= INPUT DATA =
§

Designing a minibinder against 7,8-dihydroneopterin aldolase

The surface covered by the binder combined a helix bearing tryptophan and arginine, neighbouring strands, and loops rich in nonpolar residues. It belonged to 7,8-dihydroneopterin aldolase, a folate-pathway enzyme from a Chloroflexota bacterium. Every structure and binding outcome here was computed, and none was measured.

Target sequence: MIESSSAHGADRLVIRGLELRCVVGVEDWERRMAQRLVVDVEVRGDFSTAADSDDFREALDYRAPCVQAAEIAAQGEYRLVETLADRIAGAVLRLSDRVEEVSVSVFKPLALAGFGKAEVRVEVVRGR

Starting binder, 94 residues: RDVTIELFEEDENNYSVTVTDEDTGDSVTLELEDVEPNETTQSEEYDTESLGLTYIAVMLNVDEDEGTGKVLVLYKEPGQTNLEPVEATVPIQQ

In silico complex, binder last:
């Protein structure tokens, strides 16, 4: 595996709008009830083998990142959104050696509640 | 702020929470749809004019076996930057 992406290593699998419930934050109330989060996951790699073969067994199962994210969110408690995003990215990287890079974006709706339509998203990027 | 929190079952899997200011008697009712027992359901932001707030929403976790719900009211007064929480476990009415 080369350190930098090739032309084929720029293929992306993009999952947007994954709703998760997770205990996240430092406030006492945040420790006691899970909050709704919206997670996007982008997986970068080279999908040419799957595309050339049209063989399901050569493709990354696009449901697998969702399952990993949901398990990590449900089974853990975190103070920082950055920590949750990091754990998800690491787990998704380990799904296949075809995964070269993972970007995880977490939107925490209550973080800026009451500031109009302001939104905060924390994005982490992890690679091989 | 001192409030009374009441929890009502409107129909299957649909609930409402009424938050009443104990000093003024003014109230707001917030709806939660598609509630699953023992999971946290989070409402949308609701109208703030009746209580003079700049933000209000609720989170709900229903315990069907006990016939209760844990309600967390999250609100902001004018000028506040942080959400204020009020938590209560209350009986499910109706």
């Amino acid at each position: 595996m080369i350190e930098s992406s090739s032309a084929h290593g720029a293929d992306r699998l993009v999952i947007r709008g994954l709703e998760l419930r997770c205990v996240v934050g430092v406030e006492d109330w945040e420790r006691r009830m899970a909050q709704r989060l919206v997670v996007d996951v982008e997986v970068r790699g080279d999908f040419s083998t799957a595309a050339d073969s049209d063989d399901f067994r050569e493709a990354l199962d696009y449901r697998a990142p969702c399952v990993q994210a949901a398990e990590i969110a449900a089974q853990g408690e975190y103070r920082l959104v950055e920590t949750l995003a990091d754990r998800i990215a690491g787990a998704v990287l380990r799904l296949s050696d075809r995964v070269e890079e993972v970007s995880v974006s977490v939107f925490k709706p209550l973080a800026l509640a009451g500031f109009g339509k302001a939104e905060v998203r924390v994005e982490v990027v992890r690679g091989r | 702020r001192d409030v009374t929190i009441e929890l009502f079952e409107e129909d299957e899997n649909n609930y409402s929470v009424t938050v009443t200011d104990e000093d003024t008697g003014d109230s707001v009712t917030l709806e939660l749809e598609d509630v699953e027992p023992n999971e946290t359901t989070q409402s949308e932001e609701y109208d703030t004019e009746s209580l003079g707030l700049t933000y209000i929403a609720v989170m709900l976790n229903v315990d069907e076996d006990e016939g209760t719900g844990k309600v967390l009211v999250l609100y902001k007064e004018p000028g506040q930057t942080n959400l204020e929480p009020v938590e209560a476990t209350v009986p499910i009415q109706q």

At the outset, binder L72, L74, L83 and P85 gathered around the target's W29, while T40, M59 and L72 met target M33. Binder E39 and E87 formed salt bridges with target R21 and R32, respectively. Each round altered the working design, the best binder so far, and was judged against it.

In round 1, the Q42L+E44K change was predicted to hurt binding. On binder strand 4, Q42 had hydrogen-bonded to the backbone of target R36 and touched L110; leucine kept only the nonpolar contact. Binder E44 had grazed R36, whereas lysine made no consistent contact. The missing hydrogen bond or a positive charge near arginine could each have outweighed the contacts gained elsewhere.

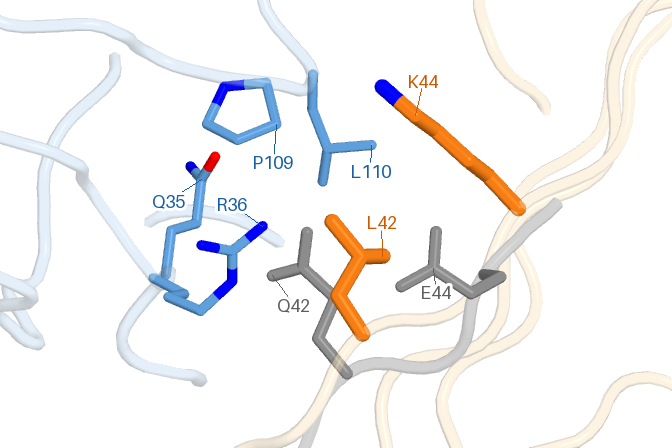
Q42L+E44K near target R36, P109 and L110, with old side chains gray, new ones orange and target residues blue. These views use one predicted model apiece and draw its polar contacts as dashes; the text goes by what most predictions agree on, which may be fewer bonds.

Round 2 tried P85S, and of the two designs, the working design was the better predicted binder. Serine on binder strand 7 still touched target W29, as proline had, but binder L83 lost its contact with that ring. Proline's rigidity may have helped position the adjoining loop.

§

= TASK BRIEF =
What is needed is an exact output of the records above, with every picture left out.

= REPLY TO THE TASK =
Designing a minibinder against 7,8-dihydroneopterin aldolase

The surface covered by the binder combined a helix bearing tryptophan and arginine, neighbouring strands, and loops rich in nonpolar residues. It belonged to 7,8-dihydroneopterin aldolase, a folate-pathway enzyme from a Chloroflexota bacterium. Every structure and binding outcome here was computed, and none was measured.

Target sequence: MIESSSAHGADRLVIRGLELRCVVGVEDWERRMAQRLVVDVEVRGDFSTAADSDDFREALDYRAPCVQAAEIAAQGEYRLVETLADRIAGAVLRLSDRVEEVSVSVFKPLALAGFGKAEVRVEVVRGR

Starting binder, 94 residues: RDVTIELFEEDENNYSVTVTDEDTGDSVTLELEDVEPNETTQSEEYDTESLGLTYIAVMLNVDEDEGTGKVLVLYKEPGQTNLEPVEATVPIQQ

In silico complex, binder last:
């Protein structure tokens, strides 16, 4: 595996709008009830083998990142959104050696509640 | 702020929470749809004019076996930057 992406290593699998419930934050109330989060996951790699073969067994199962994210969110408690995003990215990287890079974006709706339509998203990027 | 929190079952899997200011008697009712027992359901932001707030929403976790719900009211007064929480476990009415 080369350190930098090739032309084929720029293929992306993009999952947007994954709703998760997770205990996240430092406030006492945040420790006691899970909050709704919206997670996007982008997986970068080279999908040419799957595309050339049209063989399901050569493709990354696009449901697998969702399952990993949901398990990590449900089974853990975190103070920082950055920590949750990091754990998800690491787990998704380990799904296949075809995964070269993972970007995880977490939107925490209550973080800026009451500031109009302001939104905060924390994005982490992890690679091989 | 001192409030009374009441929890009502409107129909299957649909609930409402009424938050009443104990000093003024003014109230707001917030709806939660598609509630699953023992999971946290989070409402949308609701109208703030009746209580003079700049933000209000609720989170709900229903315990069907006990016939209760844990309600967390999250609100902001004018000028506040942080959400204020009020938590209560209350009986499910109706």
């Amino acid at each position: 595996m080369i350190e930098s992406s090739s032309a084929h290593g720029a293929d992306r699998l993009v999952i947007r709008g994954l709703e998760l419930r997770c205990v996240v934050g430092v406030e006492d109330w945040e420790r006691r009830m899970a909050q709704r989060l919206v997670v996007d996951v982008e997986v970068r790699g080279d999908f040419s083998t799957a595309a050339d073969s049209d063989d399901f067994r050569e493709a990354l199962d696009y449901r697998a990142p969702c399952v990993q994210a949901a398990e990590i969110a449900a089974q853990g408690e975190y103070r920082l959104v950055e920590t949750l995003a990091d754990r998800i990215a690491g787990a998704v990287l380990r799904l296949s050696d075809r995964v070269e890079e993972v970007s995880v974006s977490v939107f925490k709706p209550l973080a800026l509640a009451g500031f109009g339509k302001a939104e905060v998203r924390v994005e982490v990027v992890r690679g091989r | 702020r001192d409030v009374t929190i009441e929890l009502f079952e409107e129909d299957e899997n649909n609930y409402s929470v009424t938050v009443t200011d104990e000093d003024t008697g003014d109230s707001v009712t917030l709806e939660l749809e598609d509630v699953e027992p023992n999971e946290t359901t989070q409402s949308e932001e609701y109208d703030t004019e009746s209580l003079g707030l700049t933000y209000i929403a609720v989170m709900l976790n229903v315990d069907e076996d006990e016939g209760t719900g844990k309600v967390l009211v999250l609100y902001k007064e004018p000028g506040q930057t942080n959400l204020e929480p009020v938590e209560a476990t209350v009986p499910i009415q109706q």

At the outset, binder L72, L74, L83 and P85 gathered around the target's W29, while T40, M59 and L72 met target M33. Binder E39 and E87 formed salt bridges with target R21 and R32, respectively. Each round altered the working design, the best binder so far, and was judged against it.

In round 1, the Q42L+E44K change was predicted to hurt binding. On binder strand 4, Q42 had hydrogen-bonded to the backbone of target R36 and touched L110; leucine kept only the nonpolar contact. Binder E44 had grazed R36, whereas lysine made no consistent contact. The missing hydrogen bond or a positive charge near arginine could each have outweighed the contacts gained elsewhere.

Q42L+E44K near target R36, P109 and L110, with old side chains gray, new ones orange and target residues blue. These views use one predicted model apiece and draw its polar contacts as dashes; the text goes by what most predictions agree on, which may be fewer bonds.

Round 2 tried P85S, and of the two designs, the working design was the better predicted binder. Serine on binder strand 7 still touched target W29, as proline had, but binder L83 lost its contact with that ring. Proline's rigidity may have helped position the adjoining loop.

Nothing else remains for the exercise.